藤原大祐×奥平大兼×宮世琉弥、『恋する母たち』のフレッシュな注目株 息子たちの行方はいかに?

 木村佳乃、吉田羊、仲里依紗が、イケない恋の深みにハマる金曜ドラマ『恋する母たち』(TBS系)。危険な関係に揺れる3人の母たちと共に目が離せないのが、3人の息子たちを演じる藤原大祐、奥平大兼、宮世琉弥。今年度で17歳を迎える同学年の彼らは、ともに役者道を走り出したばかりのフレッシュな注目株だ。

藤原大祐(ふじわら たいゆ)

 石渡杏(木村佳乃)の息子・研を演じるのは藤原大祐。研は、家族を置いて失踪した父を憎みながらも、母の幸せを願う心優しい青年。ピュアでまっすぐな研だけに、杏と斉木(小泉孝太郎)の仲を知り「キモいよ」と言い放つ姿には、胸がギュッと締め付けられた。その後、置き手紙を残して家を出た研だったが、なんとか誤解が解けて帰宅。とはいえ杏とは複雑な関係が続いており、ふたたび微笑ましい母子関係に戻ってほしいと願うばかりだ。

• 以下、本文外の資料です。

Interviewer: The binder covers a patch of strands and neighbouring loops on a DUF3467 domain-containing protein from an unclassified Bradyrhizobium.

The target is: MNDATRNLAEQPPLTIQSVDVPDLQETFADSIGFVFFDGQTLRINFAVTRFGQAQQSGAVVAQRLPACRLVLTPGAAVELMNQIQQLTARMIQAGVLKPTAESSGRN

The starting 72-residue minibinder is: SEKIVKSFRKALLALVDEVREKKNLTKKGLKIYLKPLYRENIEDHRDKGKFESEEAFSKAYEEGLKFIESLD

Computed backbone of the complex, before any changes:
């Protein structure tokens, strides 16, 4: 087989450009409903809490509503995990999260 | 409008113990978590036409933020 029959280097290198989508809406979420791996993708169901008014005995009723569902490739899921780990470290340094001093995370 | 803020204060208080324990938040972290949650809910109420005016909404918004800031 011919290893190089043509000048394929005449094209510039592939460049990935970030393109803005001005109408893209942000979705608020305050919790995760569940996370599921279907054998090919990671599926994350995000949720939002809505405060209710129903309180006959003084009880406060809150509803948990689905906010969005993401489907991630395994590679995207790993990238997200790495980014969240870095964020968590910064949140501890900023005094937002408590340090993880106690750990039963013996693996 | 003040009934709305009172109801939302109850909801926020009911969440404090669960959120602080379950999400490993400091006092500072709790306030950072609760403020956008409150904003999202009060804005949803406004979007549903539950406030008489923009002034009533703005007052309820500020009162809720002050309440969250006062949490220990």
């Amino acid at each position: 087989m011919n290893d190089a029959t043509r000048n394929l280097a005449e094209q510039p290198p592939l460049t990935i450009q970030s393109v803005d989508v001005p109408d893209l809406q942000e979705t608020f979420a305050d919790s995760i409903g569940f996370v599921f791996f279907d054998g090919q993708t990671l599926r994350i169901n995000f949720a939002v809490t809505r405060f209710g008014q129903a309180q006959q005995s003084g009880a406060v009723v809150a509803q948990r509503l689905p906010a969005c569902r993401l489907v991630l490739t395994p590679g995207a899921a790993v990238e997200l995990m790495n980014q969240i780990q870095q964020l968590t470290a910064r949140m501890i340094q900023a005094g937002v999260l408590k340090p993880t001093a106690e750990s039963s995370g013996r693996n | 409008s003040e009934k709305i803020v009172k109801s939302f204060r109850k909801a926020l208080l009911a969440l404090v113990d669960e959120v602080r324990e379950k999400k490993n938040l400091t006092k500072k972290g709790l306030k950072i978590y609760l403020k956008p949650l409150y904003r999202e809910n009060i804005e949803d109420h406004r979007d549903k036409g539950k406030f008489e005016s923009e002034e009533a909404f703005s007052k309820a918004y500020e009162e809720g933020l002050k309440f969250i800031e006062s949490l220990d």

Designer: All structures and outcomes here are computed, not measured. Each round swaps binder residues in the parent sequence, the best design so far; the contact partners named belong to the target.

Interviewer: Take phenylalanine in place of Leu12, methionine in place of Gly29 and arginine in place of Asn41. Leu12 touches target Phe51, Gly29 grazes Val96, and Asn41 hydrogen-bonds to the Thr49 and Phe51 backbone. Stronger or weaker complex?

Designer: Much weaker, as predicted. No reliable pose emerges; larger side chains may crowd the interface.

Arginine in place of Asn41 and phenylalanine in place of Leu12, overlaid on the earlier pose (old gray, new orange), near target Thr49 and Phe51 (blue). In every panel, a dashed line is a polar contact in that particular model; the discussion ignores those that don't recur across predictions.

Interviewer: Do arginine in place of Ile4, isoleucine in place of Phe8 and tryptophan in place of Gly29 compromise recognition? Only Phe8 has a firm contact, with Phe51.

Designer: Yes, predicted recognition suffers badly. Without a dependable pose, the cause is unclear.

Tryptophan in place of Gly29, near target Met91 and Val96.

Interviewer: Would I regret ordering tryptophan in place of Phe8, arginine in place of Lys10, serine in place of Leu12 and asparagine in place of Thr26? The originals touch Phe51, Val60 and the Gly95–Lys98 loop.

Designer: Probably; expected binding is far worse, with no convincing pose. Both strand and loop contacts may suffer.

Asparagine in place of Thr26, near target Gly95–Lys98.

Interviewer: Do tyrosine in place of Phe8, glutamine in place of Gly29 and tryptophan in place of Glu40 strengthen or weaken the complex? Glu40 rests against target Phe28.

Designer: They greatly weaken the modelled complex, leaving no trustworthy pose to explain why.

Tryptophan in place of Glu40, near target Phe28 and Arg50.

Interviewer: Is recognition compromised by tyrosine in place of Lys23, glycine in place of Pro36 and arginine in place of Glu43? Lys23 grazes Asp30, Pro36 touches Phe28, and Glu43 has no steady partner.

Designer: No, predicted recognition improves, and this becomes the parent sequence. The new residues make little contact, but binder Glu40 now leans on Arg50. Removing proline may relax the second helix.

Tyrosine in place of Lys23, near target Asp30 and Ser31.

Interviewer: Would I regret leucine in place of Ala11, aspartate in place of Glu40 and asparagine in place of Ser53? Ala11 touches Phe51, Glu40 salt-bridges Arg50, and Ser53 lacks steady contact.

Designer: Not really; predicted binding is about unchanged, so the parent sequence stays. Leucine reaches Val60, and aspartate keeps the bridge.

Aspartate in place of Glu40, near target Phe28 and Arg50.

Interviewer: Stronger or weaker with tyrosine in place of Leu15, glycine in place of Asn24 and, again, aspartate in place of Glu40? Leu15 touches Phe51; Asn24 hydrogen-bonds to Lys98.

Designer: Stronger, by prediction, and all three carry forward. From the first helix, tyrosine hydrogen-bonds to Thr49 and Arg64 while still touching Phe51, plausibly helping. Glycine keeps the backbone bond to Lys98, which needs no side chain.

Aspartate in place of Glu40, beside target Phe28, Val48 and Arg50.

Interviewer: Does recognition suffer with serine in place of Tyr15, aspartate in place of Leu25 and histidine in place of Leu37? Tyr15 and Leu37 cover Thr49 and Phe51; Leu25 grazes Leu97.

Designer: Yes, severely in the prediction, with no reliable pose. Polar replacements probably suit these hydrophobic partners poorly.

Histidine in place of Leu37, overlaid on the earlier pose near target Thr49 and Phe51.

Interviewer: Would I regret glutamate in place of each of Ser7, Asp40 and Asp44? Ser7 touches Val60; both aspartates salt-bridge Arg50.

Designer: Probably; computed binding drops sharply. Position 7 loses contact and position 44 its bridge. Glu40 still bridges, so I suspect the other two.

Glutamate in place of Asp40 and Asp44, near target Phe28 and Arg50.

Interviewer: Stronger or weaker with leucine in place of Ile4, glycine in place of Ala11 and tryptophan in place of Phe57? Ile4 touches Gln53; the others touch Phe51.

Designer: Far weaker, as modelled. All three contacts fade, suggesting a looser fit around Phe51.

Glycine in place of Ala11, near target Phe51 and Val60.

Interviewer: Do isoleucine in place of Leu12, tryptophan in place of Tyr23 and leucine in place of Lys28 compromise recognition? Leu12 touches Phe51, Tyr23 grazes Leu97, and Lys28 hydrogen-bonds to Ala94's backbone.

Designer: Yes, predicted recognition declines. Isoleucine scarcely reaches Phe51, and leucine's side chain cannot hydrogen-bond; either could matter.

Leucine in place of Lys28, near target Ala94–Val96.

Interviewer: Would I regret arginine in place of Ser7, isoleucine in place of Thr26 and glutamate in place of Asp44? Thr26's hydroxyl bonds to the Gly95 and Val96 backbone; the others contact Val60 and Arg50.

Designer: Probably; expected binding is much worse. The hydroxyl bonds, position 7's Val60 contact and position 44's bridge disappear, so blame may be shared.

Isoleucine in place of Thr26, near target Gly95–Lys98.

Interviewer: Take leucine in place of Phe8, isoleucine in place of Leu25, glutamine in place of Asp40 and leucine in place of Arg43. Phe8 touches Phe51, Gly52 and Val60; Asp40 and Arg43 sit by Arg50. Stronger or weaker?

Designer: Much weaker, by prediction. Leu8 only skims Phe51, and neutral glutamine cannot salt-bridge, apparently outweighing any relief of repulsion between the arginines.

 藤原は、中学時代に竹下通り片道で4回スカウトされた過去を持つ生粋の美少年。「栄光ゼミナール」の広告を見て、「この可愛すぎる少年は誰!?」と思わず検索したのは、きっと筆者だけではないはず。最近では、『おじさんはカワイイものがお好き。』(読売テレビ・日本テレビ系)に主人公・小路三貴(眞島秀和)の甥・仁井真純役で出演し、その愛らしさが話題に。まるで少女漫画から飛び出してきたかのようなクリクリとした瞳と溢れ出る純粋さは、“カワイイ”がキーワードの物語にぴたりとマッチし、物語を華やかに彩った。

 特技はジャズピアノと英会話、また『恋する母たち』の制作発表会見に、ピシッと足を揃えて姿勢よく臨む姿も印象的だった藤原。上品さと天使のような笑顔を武器に、今後も様々な役柄を通して、視聴者の心を癒やしてくれるに違いない。

奥平大兼(おくだいら だいけん)

 部下・赤坂(磯村勇斗)とのキスシーンを、夫・シゲオ(矢作兼)が目撃するという鳥肌モノの修羅場を迎えた林優子(吉田羊)の息子・大介を演じるのは奥平大兼。第5話では、シゲオと血縁関係がないことが明らかとなり、さらには優子に「石渡研が好きなんだ」と打ち明けるという衝撃の展開へ。研から離れるために与論島に向かった大介だが、自分の感情を受け入れてくれた母にこぼした柔らかい笑顔に、なんだかホッとした。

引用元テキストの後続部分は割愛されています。